Although here's a small shred of hope: the California state controller is denying state legislators their pay until they come up with a balanced budget. No more lies about how each legislator's preferred ideologies will increase revenue later, even if it looks like a deficit now. No more Laffer Curve.
Speaking of realities, Michael Moyer crunches the numbers about that claim of a 35% spike in infant mortality on thw US west coast. Turns out that it was (surprise!) not only wrong, but dishonest. Or perhaps just part of a reality that keeps changing to prove that nuclear power is evil.

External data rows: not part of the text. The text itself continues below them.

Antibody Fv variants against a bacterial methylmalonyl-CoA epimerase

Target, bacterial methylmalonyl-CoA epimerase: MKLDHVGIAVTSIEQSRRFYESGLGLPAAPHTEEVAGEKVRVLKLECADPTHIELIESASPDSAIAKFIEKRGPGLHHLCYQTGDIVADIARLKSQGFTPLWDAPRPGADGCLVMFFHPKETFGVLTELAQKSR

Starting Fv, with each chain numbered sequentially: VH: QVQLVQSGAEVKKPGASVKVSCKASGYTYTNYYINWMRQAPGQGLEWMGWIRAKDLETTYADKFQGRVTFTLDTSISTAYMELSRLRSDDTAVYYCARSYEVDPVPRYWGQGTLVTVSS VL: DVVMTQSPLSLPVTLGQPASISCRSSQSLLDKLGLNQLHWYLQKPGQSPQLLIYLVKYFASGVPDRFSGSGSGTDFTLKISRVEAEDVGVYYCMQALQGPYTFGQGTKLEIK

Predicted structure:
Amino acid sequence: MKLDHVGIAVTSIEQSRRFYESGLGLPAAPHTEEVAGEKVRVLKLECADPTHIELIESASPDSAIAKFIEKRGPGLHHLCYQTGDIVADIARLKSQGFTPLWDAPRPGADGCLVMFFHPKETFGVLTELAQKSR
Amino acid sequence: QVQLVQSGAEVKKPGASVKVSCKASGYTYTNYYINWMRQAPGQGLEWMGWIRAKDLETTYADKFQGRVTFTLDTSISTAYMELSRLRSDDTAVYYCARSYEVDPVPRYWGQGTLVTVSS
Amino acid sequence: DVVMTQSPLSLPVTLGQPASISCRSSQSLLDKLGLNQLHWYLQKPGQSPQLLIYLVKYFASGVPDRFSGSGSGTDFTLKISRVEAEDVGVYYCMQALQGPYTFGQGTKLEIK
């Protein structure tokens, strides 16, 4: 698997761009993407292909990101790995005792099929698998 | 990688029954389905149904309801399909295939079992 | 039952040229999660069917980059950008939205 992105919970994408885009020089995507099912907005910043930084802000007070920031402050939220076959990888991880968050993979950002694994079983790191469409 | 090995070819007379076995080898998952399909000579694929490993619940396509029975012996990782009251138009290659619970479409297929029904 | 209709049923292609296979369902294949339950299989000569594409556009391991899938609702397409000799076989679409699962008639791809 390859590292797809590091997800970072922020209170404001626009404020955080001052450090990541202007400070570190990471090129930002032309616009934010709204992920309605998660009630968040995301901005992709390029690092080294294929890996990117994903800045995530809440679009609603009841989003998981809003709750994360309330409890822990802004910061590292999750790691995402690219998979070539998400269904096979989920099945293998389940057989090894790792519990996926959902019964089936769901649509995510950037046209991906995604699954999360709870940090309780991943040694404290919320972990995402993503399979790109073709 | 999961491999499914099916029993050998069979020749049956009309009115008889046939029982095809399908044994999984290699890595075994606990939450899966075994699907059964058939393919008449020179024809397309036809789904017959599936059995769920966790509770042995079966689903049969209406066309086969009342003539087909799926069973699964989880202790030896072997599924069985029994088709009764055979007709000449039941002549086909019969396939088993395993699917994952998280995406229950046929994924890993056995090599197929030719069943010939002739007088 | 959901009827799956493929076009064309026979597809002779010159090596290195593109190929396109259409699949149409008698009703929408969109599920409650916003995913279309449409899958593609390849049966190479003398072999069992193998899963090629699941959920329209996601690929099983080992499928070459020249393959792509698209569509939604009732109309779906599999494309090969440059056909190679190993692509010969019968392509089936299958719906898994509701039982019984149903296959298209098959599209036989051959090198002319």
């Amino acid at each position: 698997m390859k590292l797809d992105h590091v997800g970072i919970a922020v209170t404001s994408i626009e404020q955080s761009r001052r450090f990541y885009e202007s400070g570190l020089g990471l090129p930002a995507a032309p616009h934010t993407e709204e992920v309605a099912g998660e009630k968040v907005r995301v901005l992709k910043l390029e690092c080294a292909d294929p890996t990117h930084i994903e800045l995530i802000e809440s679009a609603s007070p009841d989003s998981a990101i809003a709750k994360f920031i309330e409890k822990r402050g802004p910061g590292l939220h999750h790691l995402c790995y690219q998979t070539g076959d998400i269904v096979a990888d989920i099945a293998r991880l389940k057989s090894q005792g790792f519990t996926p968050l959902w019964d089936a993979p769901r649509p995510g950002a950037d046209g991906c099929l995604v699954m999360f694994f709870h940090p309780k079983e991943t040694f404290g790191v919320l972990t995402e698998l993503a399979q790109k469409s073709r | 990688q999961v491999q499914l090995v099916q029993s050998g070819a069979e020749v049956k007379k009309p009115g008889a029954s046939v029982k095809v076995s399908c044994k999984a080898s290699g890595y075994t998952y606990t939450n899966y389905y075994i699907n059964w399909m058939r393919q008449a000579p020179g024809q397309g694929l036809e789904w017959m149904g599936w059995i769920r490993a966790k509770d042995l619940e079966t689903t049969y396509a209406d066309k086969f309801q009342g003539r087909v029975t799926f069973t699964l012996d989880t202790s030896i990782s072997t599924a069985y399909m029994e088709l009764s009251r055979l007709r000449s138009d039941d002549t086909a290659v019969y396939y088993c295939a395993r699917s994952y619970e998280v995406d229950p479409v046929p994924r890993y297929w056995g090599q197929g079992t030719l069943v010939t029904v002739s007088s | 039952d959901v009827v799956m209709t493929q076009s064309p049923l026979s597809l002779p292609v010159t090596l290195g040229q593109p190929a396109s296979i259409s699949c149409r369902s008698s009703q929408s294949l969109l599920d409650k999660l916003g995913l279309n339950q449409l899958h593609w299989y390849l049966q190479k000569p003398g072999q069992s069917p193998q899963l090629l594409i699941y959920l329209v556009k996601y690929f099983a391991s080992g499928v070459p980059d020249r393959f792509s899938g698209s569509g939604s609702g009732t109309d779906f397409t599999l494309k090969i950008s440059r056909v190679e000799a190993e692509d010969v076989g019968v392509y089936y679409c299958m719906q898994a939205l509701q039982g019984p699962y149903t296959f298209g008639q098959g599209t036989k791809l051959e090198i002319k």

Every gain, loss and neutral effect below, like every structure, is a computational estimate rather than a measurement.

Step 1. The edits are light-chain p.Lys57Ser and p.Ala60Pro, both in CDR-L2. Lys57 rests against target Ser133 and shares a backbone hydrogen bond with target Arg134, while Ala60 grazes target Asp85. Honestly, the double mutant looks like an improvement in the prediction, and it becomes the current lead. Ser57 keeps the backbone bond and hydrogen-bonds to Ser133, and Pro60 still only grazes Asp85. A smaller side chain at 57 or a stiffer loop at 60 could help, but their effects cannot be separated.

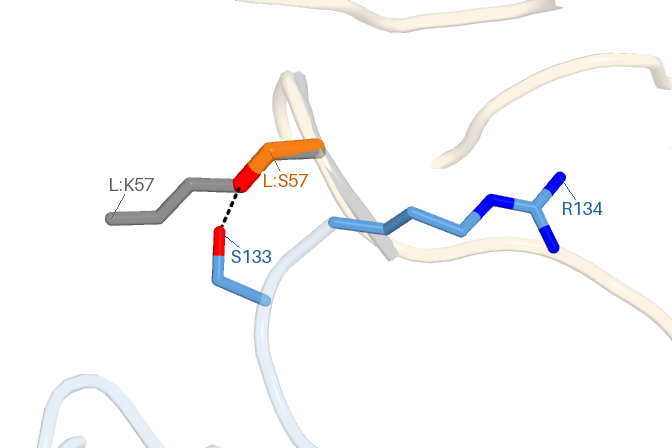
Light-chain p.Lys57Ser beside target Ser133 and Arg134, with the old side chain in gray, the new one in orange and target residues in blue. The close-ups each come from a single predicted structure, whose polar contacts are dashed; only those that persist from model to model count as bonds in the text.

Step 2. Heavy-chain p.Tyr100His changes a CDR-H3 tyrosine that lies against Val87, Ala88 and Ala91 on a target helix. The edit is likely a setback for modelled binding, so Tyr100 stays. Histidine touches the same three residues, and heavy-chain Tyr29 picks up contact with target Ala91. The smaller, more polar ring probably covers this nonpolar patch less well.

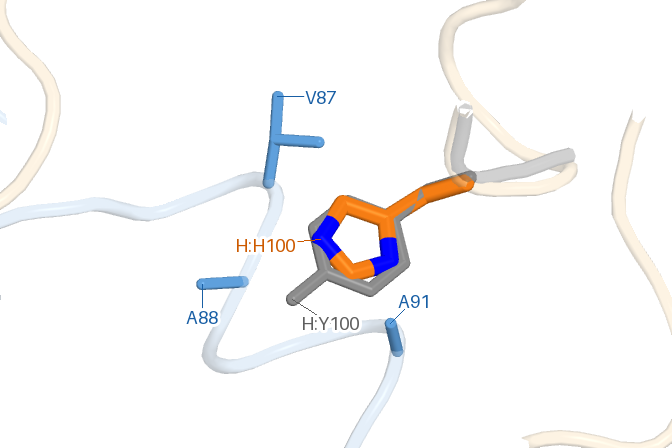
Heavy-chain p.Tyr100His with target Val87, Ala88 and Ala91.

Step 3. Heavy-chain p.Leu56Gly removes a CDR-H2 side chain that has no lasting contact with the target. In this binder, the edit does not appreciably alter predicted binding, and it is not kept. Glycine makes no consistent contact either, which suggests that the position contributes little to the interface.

Stephen Lacey ponders how the power from a coal plant due to be shut down can be replaced. His analysis points to a number of potential problems, but it is the kind of thing that needs to be figured out if nuclear power plants are to be shut down. Replacing coal with natural gas (the major part of the proposal in Lacey's article) cuts down on acid-rain and other pollutants, but it only lessens the amount of carbon dioxide emitted. Replacing nuclear with natural gas would increase carbon dioxide emissions. There are no simple answers.
In another sort of tradeoff, Jared Bernstein shows how high unemployment damages workers' ability to negotiate better wages. Golly, do you think there was any relation to that 2008 blast from the financial community?